2020 beschreibt Brenton Broadstock eine ebensolche und übersetzt seine von der Corona-Pandemie inspirierten Gedanken in Musik.

Das Stück beginnt mit einem Urschrei des Chores, der durch das Streichquartett mit wilden Sechzehntelläufen begleitet wird.

Auden

W. H. Audens Gedicht The Age of Anxiety, 1947 als das letzte seiner längeren Werke veröffentlicht, beschäftigt sich mit den Auswirkungen der zunehmenden Industrialisierung auf die menschliche Psyche. Die beschriebene innere Anspannung und Angst angesichts der Automatisierung einst menschlich getriebener Prozesse überträgt Broadstock auf die Gefühlslage der Menschheit zu Zeiten der Corona-Pandemie.

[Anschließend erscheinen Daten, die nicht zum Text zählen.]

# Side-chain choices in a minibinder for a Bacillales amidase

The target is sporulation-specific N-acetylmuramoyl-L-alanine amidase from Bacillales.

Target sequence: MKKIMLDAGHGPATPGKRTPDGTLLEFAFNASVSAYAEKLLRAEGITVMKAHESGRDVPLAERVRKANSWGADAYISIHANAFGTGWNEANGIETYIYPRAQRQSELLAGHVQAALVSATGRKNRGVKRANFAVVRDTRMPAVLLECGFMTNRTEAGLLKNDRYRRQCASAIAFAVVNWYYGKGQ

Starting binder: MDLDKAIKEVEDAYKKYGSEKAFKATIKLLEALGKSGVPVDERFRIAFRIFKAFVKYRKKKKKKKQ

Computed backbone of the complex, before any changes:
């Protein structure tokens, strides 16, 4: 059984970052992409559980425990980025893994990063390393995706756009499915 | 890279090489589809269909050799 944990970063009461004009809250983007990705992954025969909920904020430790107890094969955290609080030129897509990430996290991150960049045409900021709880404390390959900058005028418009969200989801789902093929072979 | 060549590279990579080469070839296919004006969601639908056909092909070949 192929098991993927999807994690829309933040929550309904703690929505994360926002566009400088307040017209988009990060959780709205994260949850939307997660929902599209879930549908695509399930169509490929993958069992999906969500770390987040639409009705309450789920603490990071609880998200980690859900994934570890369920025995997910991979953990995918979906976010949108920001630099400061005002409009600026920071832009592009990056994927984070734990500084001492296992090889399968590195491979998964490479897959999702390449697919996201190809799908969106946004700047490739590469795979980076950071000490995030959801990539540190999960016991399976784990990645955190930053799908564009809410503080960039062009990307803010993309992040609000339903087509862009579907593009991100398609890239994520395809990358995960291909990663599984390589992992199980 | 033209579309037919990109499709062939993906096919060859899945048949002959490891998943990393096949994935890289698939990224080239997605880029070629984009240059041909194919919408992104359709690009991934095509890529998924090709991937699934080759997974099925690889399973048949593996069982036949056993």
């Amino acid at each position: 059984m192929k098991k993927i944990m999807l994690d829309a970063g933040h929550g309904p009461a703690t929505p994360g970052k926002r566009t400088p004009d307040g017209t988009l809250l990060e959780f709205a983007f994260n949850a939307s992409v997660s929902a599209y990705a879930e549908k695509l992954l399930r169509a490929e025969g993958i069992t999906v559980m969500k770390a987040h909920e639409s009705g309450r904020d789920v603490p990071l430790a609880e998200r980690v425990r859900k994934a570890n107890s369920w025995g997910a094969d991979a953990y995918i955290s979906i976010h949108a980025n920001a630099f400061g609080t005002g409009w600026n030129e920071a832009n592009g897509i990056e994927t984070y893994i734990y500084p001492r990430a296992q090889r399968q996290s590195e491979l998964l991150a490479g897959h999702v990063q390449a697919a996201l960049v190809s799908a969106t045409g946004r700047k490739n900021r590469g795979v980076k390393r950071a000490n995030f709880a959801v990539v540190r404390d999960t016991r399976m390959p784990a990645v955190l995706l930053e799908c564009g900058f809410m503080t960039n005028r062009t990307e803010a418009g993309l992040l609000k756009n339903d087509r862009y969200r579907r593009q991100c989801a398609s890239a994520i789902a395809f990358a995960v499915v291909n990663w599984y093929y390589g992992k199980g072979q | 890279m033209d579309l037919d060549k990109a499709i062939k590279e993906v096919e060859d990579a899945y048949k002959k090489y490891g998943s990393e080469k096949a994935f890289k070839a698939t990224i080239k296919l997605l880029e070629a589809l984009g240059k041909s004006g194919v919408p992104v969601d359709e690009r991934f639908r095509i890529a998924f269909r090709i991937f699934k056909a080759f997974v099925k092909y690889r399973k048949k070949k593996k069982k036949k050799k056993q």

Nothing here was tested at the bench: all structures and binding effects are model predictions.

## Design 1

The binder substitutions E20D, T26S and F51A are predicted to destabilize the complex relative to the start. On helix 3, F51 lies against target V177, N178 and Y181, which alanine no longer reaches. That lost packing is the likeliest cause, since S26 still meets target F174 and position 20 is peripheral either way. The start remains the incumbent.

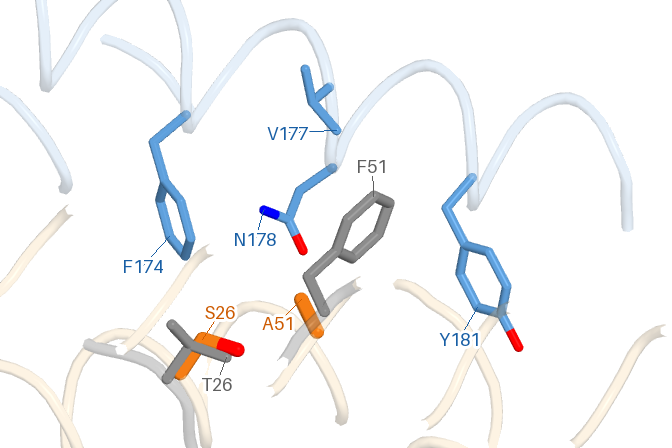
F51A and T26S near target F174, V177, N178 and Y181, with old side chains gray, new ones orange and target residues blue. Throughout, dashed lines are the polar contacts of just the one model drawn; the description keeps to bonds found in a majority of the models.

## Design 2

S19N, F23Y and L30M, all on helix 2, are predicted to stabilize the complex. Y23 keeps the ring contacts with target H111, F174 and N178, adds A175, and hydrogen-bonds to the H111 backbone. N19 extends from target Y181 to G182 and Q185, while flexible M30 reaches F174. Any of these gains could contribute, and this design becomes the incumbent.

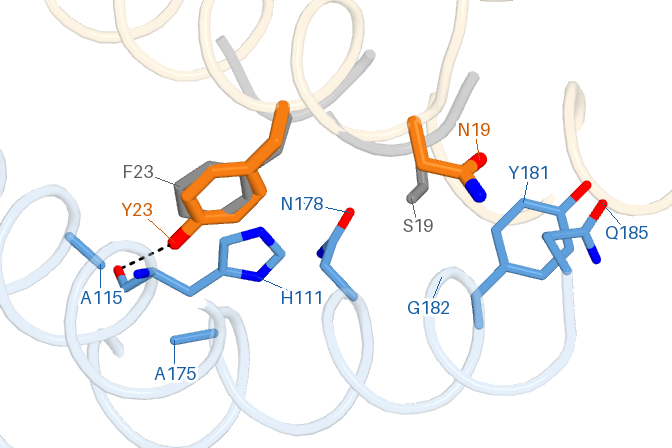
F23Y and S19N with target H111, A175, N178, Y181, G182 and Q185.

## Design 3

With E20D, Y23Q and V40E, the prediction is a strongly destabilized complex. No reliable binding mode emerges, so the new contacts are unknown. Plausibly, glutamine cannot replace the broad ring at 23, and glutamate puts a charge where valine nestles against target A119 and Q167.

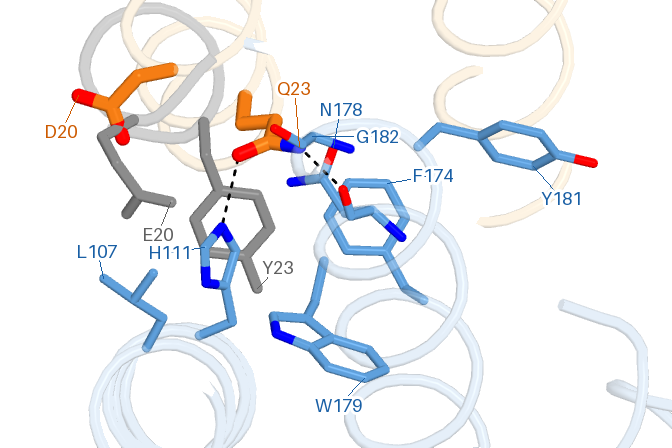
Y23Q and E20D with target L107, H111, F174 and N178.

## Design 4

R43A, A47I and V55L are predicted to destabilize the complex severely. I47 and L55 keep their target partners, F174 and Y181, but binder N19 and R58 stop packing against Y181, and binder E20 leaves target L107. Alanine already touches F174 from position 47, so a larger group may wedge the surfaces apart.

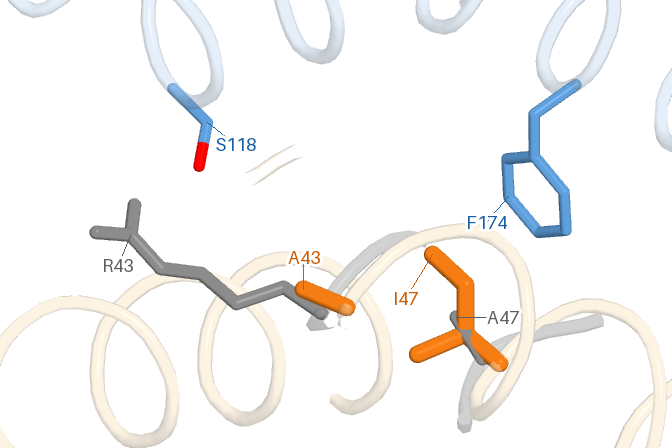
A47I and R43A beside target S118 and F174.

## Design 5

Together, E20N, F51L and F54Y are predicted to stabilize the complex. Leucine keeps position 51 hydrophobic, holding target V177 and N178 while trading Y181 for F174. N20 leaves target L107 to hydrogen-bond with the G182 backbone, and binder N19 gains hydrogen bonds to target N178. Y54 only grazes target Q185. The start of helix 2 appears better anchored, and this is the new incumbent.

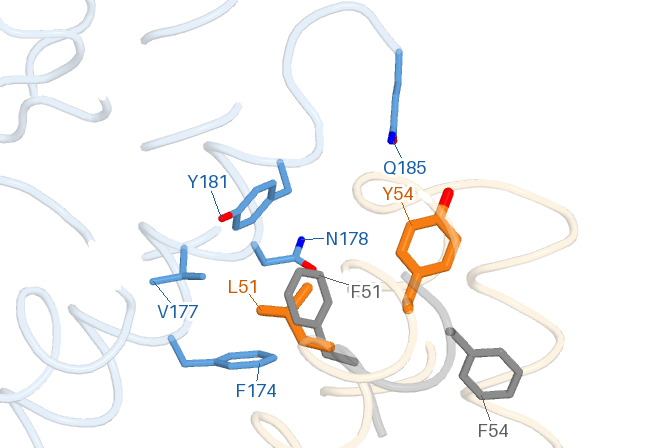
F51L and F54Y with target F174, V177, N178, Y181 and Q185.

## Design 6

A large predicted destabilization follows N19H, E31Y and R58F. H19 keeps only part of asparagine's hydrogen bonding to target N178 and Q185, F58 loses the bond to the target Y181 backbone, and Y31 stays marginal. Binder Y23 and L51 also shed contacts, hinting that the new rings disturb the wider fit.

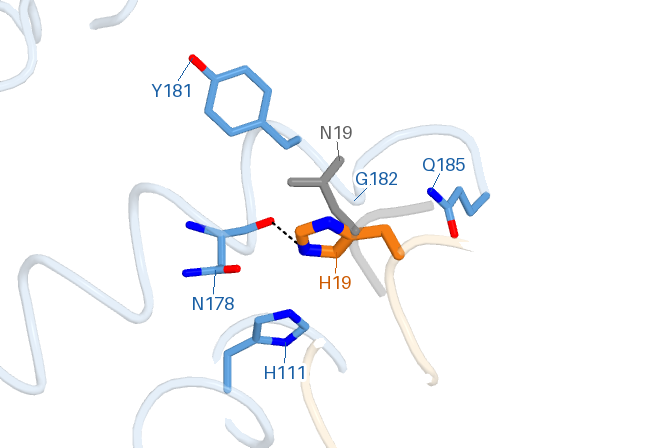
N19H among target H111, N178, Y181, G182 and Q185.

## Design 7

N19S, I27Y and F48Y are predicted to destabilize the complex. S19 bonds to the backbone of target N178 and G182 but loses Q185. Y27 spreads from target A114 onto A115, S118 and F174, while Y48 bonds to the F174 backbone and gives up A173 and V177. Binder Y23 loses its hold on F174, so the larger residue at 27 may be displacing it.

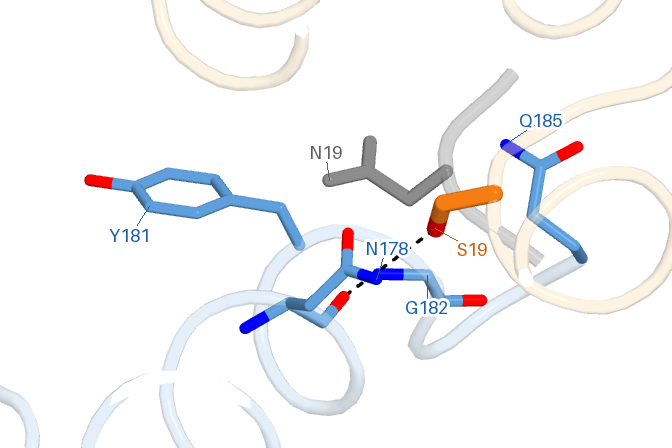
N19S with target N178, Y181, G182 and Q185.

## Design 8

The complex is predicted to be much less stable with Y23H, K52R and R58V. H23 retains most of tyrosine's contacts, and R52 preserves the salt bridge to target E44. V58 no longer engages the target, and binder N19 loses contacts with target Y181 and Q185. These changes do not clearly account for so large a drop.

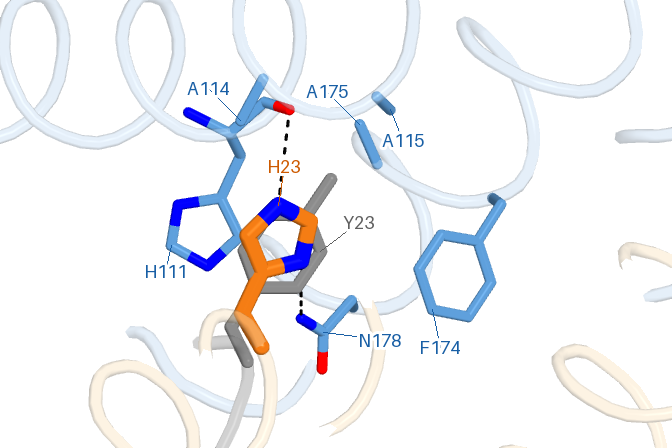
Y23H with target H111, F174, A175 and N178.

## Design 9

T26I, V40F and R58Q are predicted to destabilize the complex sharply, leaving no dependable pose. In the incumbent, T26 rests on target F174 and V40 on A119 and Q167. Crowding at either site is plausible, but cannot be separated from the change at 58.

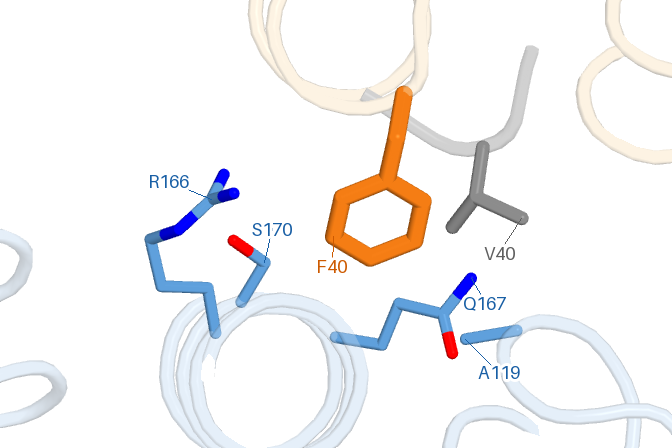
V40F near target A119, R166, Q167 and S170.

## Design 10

Nach mehrmaligen Rufen im fortissimo entschleunigt sich das Tempo und der Chor beginnt, den ersten von drei eingebundenen Texten zu singen: „Now is the age of anxiety”.

Churchill

Zwischen den Teilen, in denen der Chor das Zeitalter der anxiety besingt, stehen Auszüge aus Winston Churchills Gedicht The Influenza, verfasst 1890.

Der Text beginnt mit der Frage „Wie soll ich die Menge der Übel, die aus dieser Krise gefolgt sind, ausdrücken oder messen“? 

Auf diese vom Chor a cappella gestellte Frage folgt der Versuch einer Antwort, die einen geographischen Ansatz nimmt: Die Pandemie wird über ihre Aus-breitung nachverfolgt, dabei wird der Chor vom pizzicato des Streichquartetts begleitet.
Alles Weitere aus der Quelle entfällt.